Pull every "does" line out of the data below.

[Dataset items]
****************************************

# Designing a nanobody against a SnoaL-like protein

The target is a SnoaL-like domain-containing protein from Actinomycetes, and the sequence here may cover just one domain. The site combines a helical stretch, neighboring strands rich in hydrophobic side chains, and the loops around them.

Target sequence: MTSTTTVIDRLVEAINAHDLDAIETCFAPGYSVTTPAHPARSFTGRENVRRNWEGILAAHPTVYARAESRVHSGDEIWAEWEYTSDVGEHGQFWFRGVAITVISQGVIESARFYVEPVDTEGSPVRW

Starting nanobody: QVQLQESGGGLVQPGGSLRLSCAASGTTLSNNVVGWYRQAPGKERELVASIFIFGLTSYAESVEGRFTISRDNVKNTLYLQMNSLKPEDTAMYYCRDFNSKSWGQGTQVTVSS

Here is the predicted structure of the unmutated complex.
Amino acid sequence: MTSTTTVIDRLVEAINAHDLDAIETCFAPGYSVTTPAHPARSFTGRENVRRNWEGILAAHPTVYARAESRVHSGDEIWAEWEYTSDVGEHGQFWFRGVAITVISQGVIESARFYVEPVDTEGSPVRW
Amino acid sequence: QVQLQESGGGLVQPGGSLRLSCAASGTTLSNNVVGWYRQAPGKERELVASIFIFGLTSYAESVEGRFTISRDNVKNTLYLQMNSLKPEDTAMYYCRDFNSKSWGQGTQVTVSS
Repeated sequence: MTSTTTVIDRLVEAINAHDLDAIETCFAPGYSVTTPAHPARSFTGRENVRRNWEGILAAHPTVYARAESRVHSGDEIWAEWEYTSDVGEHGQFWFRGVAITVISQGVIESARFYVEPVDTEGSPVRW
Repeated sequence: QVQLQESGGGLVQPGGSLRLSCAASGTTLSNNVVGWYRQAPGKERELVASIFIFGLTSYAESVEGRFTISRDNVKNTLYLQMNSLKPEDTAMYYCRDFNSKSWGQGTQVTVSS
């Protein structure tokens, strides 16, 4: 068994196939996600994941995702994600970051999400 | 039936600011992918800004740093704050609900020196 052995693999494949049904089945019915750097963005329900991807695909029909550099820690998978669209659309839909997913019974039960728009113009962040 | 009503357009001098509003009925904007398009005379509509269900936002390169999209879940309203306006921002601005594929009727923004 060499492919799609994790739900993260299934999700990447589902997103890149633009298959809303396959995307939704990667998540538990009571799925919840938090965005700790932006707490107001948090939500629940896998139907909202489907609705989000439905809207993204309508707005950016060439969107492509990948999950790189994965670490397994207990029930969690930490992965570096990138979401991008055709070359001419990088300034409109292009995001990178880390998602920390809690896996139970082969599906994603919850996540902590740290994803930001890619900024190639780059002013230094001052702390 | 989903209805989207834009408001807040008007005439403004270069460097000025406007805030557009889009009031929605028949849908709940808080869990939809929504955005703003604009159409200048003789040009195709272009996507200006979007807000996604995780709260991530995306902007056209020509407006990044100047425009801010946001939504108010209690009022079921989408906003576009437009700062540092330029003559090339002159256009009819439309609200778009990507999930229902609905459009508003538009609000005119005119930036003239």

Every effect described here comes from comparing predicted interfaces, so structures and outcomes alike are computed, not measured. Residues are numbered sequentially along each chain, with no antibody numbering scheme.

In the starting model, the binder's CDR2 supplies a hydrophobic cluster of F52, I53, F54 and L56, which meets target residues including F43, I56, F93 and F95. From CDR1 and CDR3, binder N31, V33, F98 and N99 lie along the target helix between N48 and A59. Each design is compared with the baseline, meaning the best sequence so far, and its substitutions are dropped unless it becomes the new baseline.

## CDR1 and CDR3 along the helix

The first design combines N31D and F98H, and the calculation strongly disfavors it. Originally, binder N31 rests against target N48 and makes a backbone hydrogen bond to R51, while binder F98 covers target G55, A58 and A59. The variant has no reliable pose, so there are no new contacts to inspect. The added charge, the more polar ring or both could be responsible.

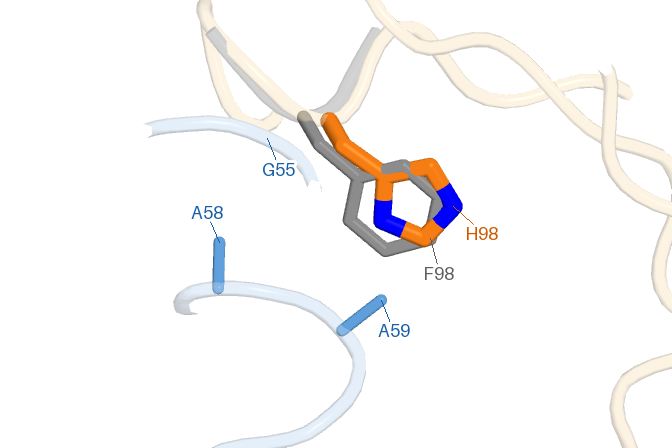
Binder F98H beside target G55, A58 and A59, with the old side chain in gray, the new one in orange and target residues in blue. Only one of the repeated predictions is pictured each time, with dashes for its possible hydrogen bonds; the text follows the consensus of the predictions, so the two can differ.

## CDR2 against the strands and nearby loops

****************************************

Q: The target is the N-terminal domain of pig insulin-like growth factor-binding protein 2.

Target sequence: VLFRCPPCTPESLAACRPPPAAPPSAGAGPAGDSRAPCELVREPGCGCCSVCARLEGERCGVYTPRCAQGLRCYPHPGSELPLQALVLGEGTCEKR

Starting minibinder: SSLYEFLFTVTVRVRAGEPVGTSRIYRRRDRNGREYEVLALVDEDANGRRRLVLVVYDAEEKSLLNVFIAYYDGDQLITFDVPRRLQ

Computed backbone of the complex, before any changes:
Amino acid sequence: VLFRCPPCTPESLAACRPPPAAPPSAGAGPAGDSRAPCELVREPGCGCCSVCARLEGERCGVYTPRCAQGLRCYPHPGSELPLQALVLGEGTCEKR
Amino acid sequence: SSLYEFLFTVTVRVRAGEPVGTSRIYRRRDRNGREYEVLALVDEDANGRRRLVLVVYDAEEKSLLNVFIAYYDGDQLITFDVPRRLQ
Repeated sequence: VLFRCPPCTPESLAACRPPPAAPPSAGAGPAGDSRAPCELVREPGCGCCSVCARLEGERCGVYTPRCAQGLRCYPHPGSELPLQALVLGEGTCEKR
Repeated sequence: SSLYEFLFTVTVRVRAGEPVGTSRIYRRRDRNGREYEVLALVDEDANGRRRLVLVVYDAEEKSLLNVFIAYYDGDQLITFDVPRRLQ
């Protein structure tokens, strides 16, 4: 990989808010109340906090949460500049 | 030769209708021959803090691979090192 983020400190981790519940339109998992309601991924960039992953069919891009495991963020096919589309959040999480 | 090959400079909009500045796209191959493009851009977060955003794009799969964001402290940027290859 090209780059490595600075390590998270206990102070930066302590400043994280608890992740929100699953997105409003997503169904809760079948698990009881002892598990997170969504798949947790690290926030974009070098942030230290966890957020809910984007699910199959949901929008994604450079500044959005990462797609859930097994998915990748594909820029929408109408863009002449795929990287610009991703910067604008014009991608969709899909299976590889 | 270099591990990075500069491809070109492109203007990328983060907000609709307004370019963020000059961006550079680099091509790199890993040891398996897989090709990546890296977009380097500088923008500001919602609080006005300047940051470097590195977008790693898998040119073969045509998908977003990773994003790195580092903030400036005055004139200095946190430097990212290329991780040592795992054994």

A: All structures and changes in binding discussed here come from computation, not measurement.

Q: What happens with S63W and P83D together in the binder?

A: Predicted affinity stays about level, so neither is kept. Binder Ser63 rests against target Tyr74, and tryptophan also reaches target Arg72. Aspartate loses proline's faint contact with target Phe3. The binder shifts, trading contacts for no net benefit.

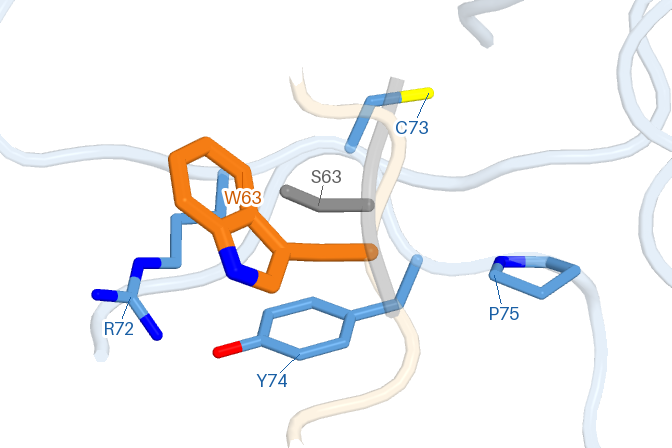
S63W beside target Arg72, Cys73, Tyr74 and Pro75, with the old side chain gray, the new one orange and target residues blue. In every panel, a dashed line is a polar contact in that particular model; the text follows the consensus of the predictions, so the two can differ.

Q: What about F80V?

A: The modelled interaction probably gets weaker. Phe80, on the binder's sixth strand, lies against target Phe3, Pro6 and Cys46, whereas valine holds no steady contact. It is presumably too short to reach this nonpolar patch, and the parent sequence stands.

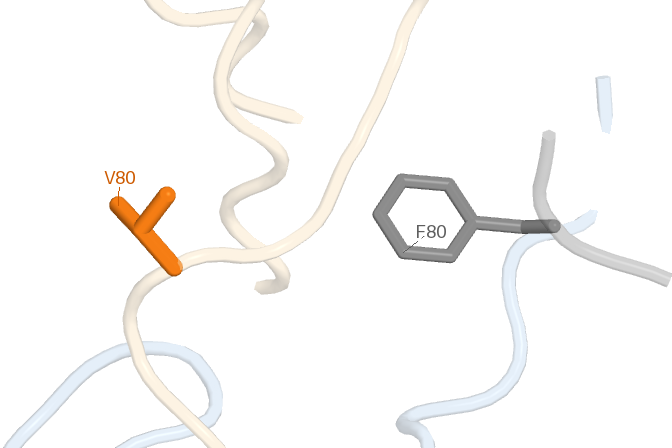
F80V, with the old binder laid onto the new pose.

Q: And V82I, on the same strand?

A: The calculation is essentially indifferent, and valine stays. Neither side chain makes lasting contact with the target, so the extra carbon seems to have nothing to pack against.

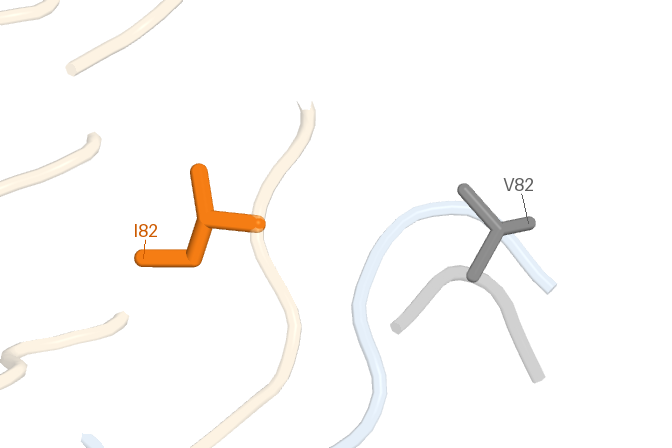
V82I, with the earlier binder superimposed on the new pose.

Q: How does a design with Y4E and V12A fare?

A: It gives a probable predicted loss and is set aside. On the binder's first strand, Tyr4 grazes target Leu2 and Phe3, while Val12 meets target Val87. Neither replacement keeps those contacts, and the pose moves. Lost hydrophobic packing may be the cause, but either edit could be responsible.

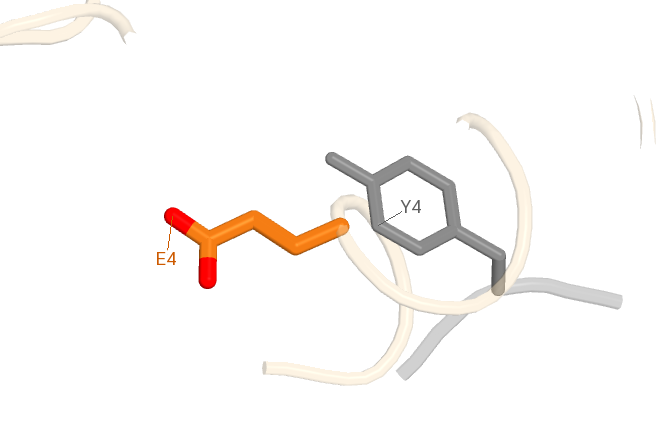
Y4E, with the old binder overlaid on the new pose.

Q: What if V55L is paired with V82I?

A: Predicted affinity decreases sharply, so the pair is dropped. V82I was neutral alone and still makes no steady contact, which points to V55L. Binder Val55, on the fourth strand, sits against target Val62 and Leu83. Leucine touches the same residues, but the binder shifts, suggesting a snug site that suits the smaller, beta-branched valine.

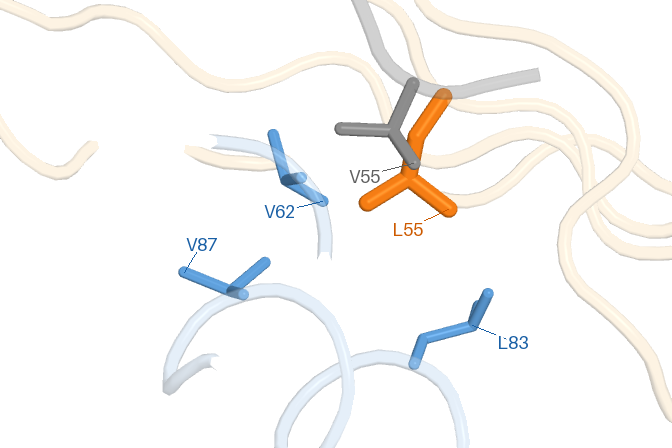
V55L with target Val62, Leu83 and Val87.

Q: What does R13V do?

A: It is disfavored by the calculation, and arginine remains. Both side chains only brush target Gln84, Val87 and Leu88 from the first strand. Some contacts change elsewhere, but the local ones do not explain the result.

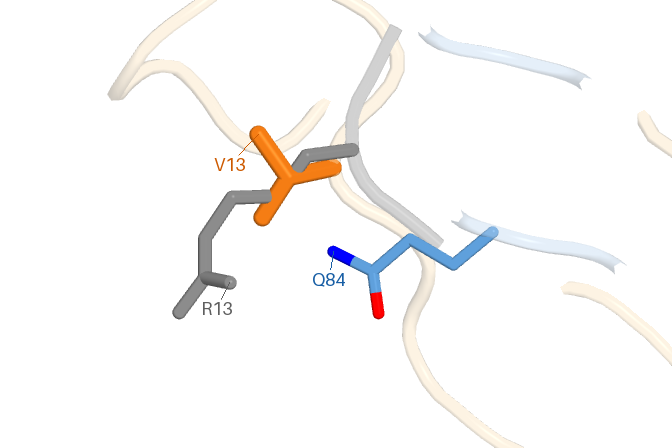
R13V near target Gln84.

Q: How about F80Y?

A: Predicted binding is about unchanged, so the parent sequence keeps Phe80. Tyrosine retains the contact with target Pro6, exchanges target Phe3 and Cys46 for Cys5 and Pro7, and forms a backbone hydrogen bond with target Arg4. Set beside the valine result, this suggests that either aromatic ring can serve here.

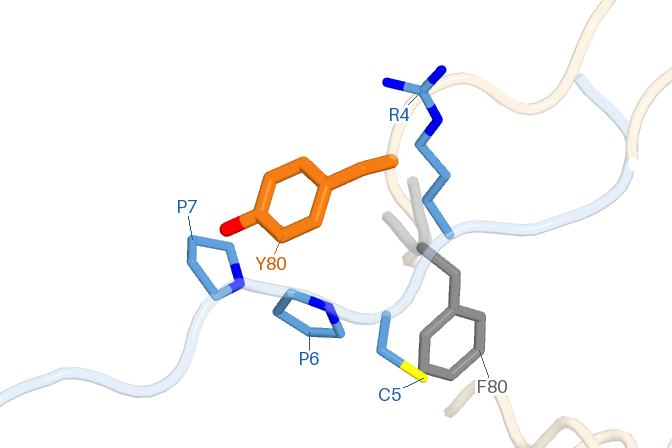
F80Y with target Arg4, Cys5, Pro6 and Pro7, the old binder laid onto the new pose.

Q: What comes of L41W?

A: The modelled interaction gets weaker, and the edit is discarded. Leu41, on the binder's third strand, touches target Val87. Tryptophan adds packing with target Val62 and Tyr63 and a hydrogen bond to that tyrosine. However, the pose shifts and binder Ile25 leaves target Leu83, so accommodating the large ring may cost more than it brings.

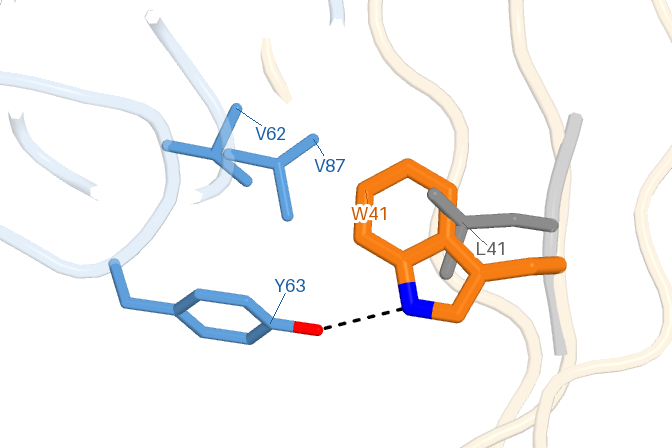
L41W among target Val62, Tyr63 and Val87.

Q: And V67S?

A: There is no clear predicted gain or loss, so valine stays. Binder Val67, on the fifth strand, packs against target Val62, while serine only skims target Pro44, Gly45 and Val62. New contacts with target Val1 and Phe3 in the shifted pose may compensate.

****************************************

§ **Output of the task**:
Q: How does a design with Y4E and V12A fare?
Q: What does R13V do?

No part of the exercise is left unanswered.